Here are a few of the highlights (or lowlights, depending on your perspective):
The pipelines are coming!
2017 may very well be the year of the pipeline in Pennsylvania. With the Legislature grappling over whether to tax them and with ongoing legal battles on the Oil and Gas Act, this year saw landowners and municipalities: negotiating pipeline easement agreements; clashing over whether pipeline companies have the legal right to condemn land along the pipeline’s march toward Marcus Hook (by most accounts, the Courts have said yes); and dealing with the aftermath and additional regulatory fights as drilling/installing those pipelines has gone awry (bentonite, anyone?). Reminiscent of protesters chaining themselves to trees, we even saw reports of Catholic nuns building a chapel in the path of one pipeline to block condemnation efforts.
Medical Marijuana
In 2016, Pennsylvania joined the growing list of states that now permit some limited form or medicinal marijuana. With a rigorous (read: expensive) state permitting process complete, medical marijuana dispensaries and growing operations are moving full steam ahead. As these uses approach, however, it begs the question as to whether your township or borough zoning ordinance addresses them; whether you are legally permitted to regulate them; and what factors should be considered. Read more on this topic here.

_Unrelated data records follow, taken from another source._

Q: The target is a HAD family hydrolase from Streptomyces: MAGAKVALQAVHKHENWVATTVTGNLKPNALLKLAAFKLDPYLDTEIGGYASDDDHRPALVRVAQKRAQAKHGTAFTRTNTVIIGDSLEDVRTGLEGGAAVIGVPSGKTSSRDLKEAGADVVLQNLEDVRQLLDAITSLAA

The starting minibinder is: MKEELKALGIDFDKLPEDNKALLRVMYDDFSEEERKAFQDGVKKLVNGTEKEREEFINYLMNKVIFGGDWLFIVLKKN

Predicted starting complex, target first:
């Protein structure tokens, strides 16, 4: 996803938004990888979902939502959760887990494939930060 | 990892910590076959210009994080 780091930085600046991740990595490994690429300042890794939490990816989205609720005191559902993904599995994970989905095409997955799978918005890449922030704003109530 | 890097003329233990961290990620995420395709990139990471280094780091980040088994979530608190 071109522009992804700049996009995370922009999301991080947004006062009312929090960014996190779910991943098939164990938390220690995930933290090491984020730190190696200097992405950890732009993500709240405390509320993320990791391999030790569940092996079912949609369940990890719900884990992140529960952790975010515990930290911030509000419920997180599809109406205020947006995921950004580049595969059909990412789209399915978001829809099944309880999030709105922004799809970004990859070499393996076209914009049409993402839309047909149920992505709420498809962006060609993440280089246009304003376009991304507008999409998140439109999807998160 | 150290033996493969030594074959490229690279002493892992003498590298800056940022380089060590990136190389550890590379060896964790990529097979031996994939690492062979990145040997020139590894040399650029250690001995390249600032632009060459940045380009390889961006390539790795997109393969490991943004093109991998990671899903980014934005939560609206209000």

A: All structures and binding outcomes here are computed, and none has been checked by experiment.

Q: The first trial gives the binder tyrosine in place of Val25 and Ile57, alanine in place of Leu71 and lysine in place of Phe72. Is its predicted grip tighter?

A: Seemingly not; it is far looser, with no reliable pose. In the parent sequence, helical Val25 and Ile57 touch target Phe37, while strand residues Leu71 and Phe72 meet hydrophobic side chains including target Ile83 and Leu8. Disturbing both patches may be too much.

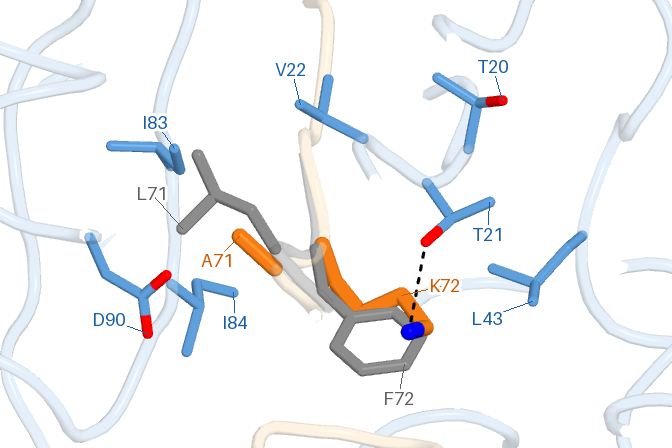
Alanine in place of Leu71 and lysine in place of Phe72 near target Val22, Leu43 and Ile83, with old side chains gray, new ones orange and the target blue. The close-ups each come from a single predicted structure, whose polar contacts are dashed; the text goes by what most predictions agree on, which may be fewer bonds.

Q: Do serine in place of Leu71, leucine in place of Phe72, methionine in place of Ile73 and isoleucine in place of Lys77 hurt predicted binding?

MS4 and TMDLs, Floodplains Galore
September brought a regulatory double-whammy for many municipalities. MS4 Permits were due (think stormwater), which included for the first time the affirmative requirement for municipalities to include plans for reducing nitrogen and phosphorous levels by 10%. How? Your engineer will have recommendations, but the regulators would say that you might have to beg, borrow or steal (in other words: ask landowners to use their land for the additional stormwater controls; borrow money to make it happen; or condemn property to install if necessary). September also brought the deadline for many municipalities to enact updated Floodplain Ordinance regulations. The state-wide FEMA coordinator was helpful along the way, but the penalties for not adopting the ordinance were stiff. Failure to do so would result in all residents being ineligible for the federal flood insurance program.